Items from a data source:
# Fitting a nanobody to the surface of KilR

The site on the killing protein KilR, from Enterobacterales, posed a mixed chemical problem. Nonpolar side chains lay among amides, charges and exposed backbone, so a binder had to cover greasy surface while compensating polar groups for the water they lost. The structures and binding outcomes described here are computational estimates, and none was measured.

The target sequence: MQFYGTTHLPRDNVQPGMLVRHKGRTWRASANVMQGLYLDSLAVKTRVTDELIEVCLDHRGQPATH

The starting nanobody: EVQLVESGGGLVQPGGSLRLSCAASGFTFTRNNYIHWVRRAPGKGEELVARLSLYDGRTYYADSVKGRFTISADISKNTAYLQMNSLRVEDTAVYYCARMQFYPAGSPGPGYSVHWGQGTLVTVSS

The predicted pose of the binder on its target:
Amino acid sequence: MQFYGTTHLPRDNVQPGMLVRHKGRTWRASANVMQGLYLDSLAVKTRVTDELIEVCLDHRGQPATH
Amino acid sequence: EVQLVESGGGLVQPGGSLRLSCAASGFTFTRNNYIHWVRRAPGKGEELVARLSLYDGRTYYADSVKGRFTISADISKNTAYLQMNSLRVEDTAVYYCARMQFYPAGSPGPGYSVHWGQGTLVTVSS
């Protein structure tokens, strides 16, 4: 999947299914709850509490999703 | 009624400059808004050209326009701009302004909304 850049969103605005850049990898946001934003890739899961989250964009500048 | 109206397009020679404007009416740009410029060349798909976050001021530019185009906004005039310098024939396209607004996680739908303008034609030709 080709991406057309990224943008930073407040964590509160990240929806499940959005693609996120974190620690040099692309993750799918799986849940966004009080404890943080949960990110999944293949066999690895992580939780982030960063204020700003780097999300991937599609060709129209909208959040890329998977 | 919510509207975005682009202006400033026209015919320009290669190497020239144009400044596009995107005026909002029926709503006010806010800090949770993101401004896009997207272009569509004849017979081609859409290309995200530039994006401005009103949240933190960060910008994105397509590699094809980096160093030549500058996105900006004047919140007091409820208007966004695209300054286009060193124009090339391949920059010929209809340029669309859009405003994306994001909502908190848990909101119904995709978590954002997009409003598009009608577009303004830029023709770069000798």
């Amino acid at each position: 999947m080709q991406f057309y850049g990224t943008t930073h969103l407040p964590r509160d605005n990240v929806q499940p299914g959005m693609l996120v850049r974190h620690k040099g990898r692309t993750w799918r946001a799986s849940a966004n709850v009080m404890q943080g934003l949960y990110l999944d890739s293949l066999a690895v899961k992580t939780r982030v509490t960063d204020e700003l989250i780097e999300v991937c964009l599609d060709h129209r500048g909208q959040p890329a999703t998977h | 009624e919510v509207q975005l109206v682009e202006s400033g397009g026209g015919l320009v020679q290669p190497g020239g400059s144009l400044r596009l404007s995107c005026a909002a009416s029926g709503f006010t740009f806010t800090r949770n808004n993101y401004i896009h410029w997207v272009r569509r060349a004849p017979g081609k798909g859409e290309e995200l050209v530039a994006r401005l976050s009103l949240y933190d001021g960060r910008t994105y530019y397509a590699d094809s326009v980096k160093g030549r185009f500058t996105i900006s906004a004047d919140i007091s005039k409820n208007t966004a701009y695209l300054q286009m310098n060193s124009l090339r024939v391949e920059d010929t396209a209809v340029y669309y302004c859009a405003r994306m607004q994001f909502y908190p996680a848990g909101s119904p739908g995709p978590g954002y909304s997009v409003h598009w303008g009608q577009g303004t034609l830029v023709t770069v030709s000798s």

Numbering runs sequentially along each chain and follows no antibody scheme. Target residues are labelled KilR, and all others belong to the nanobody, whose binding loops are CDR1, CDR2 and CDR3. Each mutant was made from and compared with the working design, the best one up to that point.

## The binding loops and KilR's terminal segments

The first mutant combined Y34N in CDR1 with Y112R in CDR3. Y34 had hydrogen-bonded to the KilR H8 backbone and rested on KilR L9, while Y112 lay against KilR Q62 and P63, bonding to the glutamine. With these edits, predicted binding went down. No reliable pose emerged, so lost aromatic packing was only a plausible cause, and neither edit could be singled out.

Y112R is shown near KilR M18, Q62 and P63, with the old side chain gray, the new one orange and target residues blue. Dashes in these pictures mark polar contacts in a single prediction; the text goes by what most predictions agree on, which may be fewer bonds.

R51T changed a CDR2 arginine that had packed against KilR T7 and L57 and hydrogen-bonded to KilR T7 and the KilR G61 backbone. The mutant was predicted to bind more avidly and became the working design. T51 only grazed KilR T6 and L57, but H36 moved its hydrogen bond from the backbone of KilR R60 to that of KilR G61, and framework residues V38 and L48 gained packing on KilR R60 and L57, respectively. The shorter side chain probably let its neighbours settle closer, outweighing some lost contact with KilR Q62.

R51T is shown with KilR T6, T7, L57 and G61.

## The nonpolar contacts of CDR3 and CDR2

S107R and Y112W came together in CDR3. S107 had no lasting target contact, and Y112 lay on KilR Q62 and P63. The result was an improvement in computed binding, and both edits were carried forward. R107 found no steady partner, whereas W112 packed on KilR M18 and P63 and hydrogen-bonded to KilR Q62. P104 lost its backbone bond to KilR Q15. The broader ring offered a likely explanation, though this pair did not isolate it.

...

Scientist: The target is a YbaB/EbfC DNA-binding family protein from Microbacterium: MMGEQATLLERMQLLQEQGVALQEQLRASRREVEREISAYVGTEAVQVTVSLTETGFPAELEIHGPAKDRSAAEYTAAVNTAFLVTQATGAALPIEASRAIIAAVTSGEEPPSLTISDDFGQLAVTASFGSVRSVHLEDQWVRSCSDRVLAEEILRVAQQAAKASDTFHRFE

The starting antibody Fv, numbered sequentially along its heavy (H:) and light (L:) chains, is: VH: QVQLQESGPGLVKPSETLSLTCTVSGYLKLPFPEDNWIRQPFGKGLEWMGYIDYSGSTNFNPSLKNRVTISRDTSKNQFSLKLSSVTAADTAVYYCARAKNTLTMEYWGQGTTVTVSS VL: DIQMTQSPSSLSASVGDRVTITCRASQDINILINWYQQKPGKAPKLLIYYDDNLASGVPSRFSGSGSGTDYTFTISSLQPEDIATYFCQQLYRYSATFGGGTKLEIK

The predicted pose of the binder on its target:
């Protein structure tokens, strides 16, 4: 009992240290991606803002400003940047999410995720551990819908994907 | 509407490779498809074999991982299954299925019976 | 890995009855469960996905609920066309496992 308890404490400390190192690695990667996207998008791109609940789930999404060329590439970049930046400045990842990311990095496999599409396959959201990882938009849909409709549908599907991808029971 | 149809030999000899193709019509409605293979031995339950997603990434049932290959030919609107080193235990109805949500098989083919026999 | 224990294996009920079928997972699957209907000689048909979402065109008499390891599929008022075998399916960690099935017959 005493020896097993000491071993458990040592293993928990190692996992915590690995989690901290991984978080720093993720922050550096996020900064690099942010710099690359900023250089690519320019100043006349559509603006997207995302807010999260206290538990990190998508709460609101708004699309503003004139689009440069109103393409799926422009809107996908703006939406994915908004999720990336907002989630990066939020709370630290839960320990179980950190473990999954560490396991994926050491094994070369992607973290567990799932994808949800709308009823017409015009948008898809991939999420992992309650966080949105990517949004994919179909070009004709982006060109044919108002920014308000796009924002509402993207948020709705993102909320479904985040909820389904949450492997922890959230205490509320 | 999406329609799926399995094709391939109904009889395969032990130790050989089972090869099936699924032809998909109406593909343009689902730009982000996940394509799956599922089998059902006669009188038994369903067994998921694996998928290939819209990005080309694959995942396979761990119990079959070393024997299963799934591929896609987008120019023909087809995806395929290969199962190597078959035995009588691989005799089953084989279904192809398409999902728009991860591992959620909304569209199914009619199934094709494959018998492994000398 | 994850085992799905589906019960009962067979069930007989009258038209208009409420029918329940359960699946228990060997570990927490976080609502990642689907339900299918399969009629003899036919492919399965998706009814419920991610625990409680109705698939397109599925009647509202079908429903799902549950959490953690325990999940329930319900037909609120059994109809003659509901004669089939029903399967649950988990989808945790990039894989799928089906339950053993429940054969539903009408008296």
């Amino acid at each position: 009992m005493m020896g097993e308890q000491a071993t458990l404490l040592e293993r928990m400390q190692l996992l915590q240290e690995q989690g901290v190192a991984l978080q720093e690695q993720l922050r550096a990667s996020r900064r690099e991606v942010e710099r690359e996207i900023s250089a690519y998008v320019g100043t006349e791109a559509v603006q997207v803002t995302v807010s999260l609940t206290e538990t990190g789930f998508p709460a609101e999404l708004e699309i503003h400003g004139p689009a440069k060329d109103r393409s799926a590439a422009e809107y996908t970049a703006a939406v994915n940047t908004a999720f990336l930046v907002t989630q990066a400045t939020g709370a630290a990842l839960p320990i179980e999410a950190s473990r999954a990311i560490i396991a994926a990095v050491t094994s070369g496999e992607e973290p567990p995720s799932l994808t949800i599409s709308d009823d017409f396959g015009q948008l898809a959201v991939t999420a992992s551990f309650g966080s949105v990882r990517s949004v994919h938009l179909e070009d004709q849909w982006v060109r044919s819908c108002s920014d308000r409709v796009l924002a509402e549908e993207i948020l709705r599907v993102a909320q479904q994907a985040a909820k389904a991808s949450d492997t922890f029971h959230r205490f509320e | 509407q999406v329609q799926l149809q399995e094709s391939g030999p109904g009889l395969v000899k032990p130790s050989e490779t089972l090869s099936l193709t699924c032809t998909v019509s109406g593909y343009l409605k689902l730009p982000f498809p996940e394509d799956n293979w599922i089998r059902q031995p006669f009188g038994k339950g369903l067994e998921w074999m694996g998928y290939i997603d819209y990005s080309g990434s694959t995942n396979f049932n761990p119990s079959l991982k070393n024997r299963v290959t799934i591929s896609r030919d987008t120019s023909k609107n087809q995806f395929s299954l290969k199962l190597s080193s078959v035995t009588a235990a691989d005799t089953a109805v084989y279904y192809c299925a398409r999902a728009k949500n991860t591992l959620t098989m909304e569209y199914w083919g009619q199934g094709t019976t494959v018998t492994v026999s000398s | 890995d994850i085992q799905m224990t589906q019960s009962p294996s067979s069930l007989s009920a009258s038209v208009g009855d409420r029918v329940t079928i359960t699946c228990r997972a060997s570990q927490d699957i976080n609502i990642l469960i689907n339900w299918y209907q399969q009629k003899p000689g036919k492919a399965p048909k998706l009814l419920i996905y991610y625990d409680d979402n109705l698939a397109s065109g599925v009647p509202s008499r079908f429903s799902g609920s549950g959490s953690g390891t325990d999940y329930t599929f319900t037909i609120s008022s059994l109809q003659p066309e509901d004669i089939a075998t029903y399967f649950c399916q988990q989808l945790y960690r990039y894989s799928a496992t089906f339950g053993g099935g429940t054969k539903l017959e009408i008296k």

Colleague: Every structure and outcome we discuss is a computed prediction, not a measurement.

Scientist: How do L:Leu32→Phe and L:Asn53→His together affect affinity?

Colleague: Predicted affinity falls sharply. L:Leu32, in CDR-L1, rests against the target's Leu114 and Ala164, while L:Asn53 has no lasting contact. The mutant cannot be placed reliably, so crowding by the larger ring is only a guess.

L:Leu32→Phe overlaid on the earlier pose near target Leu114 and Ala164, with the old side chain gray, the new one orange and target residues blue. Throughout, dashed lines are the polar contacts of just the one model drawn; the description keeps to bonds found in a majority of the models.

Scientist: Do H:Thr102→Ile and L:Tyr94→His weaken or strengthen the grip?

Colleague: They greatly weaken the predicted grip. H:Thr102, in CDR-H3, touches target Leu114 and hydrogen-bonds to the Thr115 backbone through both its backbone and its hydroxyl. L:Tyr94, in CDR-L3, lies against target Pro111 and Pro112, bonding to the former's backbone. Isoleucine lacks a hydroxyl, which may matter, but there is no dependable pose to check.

...

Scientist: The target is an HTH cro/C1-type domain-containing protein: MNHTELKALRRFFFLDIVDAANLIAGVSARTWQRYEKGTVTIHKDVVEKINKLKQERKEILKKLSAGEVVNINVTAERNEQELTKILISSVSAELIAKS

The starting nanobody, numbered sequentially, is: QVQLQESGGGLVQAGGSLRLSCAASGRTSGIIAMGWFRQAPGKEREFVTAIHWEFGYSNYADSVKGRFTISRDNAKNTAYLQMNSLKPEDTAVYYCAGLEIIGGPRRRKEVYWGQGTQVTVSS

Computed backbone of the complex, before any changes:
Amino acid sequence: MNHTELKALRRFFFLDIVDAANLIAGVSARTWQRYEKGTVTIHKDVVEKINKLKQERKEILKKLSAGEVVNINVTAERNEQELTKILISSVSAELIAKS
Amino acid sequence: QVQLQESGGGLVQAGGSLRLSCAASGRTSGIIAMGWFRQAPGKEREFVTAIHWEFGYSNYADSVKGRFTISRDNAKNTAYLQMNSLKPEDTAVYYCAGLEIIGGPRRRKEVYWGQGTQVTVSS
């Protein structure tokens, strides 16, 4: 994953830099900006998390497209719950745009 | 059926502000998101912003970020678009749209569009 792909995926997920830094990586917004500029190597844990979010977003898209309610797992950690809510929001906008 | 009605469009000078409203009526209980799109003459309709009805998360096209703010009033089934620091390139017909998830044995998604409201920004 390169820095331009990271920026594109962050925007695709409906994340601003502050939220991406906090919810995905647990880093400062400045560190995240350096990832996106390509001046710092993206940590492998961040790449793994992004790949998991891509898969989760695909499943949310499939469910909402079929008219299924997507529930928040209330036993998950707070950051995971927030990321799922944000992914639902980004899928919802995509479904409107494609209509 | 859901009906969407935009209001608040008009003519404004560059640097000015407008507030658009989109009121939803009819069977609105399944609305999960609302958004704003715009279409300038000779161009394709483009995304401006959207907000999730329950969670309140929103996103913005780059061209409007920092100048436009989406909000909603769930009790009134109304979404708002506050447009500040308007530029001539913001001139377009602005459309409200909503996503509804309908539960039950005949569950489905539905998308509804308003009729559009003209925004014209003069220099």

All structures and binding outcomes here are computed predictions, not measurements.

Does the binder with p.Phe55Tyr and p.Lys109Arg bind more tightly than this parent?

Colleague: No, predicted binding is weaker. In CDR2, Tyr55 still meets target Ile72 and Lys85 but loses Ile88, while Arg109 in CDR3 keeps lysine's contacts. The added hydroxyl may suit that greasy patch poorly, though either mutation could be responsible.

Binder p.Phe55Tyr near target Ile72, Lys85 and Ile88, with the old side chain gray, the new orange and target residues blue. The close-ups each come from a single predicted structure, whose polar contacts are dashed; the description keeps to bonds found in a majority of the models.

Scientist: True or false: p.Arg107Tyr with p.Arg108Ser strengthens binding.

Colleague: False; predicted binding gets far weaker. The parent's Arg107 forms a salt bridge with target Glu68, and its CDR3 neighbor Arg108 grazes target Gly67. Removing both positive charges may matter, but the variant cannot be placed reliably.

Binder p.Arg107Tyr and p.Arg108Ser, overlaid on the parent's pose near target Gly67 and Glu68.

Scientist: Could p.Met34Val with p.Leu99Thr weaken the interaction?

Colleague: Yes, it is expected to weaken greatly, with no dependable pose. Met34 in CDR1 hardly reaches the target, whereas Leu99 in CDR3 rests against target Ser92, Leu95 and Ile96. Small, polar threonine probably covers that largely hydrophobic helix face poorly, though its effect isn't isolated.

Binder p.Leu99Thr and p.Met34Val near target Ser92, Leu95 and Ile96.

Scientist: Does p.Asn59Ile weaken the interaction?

EXERCISE AIM: In the entries above, find each line that has the word "overlaid". Copy it.

SOLUTION TO THIS EXERCISE:
L:Leu32→Phe overlaid on the earlier pose near target Leu114 and Ala164, with the old side chain gray, the new one orange and target residues blue. Throughout, dashed lines are the polar contacts of just the one model drawn; the description keeps to bonds found in a majority of the models.
Binder p.Arg107Tyr and p.Arg108Ser, overlaid on the parent's pose near target Gly67 and Glu68.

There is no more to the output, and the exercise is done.